BRIEF: Your answer should be one number, the count of lines in the data that hold "pose".

STORED DATA:
= Beginning of Section =

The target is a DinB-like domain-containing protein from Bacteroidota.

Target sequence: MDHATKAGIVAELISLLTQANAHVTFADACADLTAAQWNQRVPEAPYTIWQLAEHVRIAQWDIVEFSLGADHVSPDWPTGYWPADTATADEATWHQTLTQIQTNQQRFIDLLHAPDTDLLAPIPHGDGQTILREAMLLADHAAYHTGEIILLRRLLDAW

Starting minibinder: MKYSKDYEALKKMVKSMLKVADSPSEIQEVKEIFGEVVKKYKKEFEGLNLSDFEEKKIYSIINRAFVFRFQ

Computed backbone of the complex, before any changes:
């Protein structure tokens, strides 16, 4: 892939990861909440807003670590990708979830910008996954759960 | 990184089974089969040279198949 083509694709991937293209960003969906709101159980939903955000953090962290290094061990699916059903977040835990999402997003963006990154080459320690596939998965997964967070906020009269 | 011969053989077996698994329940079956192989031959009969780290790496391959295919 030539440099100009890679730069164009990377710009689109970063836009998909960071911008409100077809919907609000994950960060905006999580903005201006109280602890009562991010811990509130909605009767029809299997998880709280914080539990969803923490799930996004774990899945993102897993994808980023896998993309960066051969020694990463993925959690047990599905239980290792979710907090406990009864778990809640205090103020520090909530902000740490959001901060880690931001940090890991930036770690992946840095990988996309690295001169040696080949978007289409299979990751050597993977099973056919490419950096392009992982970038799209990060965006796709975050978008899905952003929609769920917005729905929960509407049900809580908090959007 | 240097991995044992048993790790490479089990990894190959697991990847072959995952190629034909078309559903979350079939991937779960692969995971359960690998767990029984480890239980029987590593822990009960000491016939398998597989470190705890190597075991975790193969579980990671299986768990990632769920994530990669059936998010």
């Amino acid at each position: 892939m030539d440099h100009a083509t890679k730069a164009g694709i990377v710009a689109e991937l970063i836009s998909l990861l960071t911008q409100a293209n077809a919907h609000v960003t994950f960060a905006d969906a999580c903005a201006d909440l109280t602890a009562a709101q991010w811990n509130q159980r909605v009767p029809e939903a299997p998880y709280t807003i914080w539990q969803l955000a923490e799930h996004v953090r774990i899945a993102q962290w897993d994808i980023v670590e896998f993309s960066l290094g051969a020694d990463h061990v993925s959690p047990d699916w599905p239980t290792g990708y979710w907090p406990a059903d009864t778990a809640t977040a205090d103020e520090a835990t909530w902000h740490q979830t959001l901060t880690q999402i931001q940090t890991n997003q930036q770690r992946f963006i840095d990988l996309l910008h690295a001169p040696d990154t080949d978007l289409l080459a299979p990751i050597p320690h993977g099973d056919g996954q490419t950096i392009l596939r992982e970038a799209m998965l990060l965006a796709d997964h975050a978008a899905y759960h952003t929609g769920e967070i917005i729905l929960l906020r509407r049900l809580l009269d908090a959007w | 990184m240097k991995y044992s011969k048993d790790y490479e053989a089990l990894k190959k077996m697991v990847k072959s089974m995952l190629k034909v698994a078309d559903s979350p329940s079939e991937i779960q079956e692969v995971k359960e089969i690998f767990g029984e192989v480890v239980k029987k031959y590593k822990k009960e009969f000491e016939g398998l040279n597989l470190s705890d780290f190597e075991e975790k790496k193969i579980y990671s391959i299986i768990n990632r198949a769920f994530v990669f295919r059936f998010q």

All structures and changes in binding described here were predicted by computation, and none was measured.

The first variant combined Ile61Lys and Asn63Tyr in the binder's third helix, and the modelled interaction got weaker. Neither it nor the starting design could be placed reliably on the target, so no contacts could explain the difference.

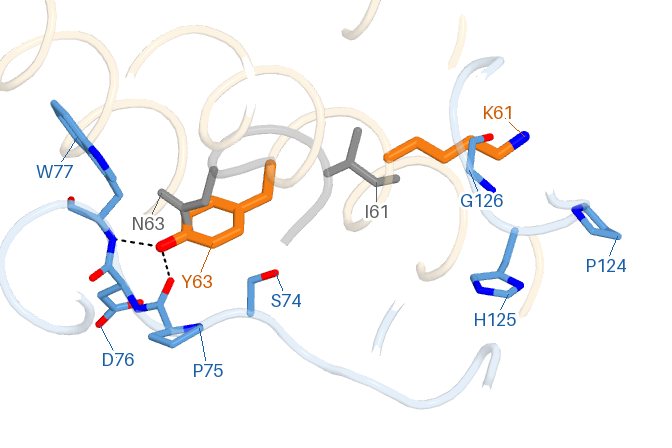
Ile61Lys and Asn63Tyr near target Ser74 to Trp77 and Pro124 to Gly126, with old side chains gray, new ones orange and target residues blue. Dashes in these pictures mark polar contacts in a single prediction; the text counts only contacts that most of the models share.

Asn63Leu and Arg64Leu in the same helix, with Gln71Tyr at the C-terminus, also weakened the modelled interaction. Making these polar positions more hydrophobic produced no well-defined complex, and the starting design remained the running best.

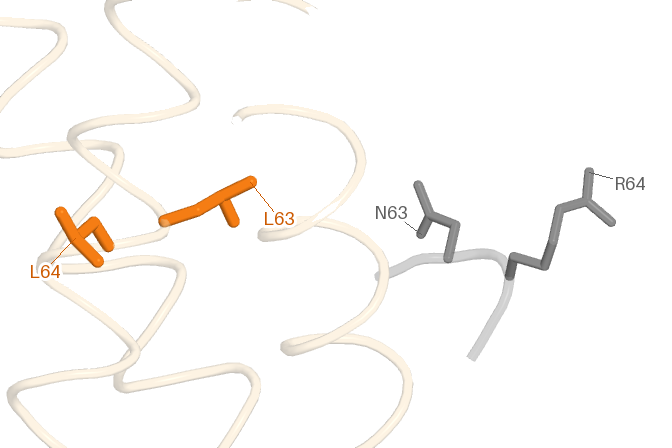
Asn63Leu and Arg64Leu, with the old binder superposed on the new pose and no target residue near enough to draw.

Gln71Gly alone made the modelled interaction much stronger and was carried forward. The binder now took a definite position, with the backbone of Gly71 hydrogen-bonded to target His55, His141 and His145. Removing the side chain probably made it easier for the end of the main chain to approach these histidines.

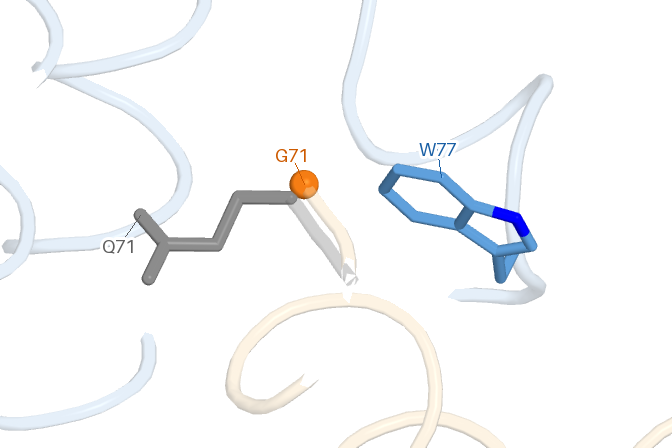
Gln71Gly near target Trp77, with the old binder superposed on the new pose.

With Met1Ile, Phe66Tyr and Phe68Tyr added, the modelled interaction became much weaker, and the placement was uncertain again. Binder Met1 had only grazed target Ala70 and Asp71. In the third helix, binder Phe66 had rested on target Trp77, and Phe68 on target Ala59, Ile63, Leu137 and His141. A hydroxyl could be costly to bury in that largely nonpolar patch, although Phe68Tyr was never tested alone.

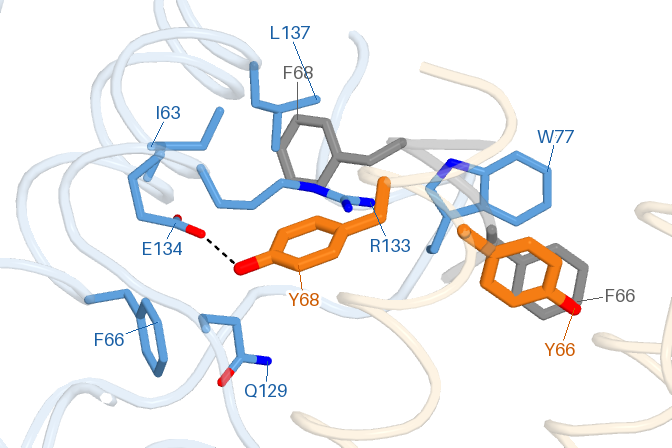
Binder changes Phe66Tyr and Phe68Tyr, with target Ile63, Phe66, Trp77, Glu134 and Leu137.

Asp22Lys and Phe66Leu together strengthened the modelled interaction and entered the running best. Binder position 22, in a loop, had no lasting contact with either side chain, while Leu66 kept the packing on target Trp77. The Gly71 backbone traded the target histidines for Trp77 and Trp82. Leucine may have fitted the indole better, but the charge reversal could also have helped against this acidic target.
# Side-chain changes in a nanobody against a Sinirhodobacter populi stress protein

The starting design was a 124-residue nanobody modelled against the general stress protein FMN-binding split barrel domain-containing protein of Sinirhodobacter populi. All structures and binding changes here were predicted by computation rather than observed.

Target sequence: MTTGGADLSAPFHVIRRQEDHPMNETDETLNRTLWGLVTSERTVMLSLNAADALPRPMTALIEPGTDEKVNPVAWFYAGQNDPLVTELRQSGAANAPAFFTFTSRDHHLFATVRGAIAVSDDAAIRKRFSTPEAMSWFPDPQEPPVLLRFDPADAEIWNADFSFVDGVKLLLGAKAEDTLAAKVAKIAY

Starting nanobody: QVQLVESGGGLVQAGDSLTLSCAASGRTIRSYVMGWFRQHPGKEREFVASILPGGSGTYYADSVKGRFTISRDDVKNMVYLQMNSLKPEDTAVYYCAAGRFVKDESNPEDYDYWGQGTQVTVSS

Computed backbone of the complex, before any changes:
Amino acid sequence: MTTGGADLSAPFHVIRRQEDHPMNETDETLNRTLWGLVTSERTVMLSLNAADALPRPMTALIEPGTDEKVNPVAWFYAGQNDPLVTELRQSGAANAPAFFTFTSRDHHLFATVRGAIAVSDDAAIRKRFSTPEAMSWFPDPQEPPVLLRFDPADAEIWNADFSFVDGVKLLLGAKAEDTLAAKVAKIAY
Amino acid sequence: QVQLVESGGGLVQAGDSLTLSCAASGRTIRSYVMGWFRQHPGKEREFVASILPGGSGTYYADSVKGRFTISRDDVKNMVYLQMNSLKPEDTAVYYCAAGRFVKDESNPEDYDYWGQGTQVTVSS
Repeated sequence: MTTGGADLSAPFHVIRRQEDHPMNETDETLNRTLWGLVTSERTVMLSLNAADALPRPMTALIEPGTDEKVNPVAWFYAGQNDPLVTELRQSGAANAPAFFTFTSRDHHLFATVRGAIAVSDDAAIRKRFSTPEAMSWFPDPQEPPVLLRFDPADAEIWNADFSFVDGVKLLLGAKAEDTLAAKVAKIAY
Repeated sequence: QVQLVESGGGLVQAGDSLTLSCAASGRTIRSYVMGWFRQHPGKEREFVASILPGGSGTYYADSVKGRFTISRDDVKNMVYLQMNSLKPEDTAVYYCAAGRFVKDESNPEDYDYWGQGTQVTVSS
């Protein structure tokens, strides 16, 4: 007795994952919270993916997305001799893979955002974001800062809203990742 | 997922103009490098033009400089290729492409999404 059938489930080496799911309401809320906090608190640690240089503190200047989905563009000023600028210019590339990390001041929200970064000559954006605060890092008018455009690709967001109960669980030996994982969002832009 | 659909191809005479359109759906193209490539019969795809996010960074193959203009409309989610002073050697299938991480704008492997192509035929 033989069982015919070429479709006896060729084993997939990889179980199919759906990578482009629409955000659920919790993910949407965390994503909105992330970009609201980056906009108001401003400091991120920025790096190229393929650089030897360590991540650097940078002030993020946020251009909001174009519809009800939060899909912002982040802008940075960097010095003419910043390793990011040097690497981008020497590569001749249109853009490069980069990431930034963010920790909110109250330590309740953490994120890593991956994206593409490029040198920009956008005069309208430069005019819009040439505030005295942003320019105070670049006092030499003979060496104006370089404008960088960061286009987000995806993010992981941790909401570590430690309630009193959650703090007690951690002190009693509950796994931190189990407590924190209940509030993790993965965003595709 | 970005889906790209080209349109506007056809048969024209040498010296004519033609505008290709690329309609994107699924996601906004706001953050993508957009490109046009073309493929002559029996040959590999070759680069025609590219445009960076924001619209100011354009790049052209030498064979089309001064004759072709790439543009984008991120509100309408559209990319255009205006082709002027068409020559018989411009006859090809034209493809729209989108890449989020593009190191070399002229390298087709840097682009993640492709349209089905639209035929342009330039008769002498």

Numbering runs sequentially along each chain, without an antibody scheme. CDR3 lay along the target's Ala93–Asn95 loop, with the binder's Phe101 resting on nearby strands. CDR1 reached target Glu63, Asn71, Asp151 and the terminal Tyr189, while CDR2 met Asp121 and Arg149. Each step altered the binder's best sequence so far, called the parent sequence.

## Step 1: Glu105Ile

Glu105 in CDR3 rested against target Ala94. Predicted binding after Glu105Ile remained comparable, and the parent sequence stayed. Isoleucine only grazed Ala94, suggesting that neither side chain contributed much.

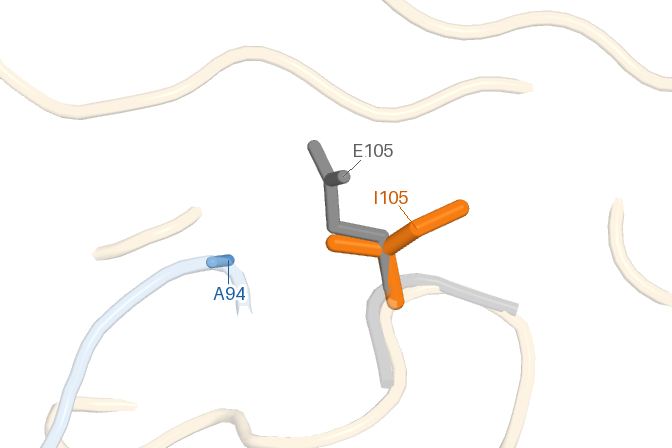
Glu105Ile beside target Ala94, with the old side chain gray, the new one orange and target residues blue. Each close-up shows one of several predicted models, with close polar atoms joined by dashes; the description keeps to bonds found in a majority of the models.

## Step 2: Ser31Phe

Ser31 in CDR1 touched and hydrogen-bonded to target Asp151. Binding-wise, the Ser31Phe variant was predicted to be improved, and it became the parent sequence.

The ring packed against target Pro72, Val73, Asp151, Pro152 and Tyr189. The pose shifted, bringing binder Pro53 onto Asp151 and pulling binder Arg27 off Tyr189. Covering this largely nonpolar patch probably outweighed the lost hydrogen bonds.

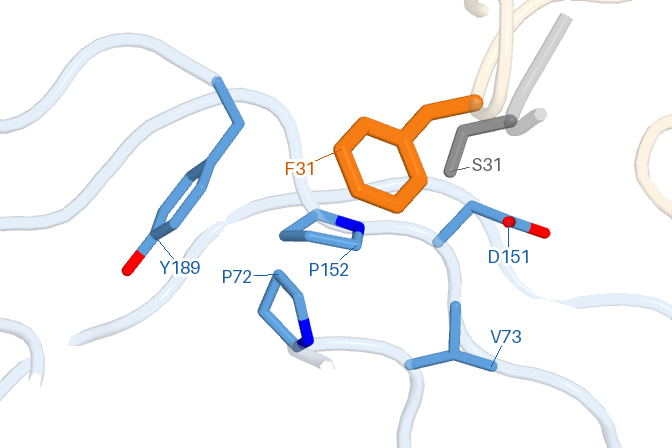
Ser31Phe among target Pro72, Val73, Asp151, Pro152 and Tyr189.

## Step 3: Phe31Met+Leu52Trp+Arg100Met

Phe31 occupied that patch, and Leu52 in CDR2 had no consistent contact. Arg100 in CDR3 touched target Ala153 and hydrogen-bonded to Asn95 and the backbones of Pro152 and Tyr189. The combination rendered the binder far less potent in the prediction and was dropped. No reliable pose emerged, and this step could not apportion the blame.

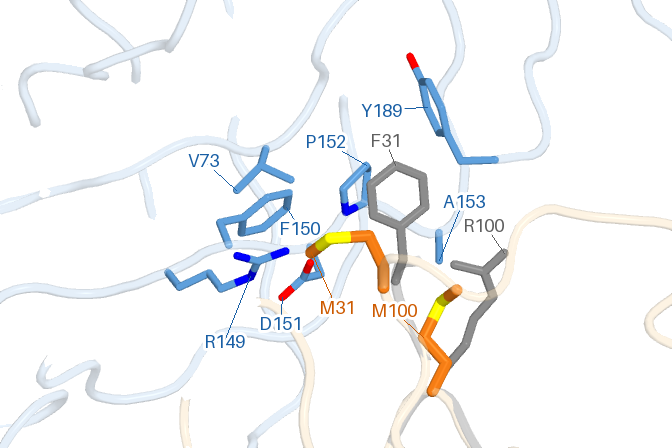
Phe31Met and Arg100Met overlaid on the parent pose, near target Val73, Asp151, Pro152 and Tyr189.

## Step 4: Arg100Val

= End of Section =

REPLY: 5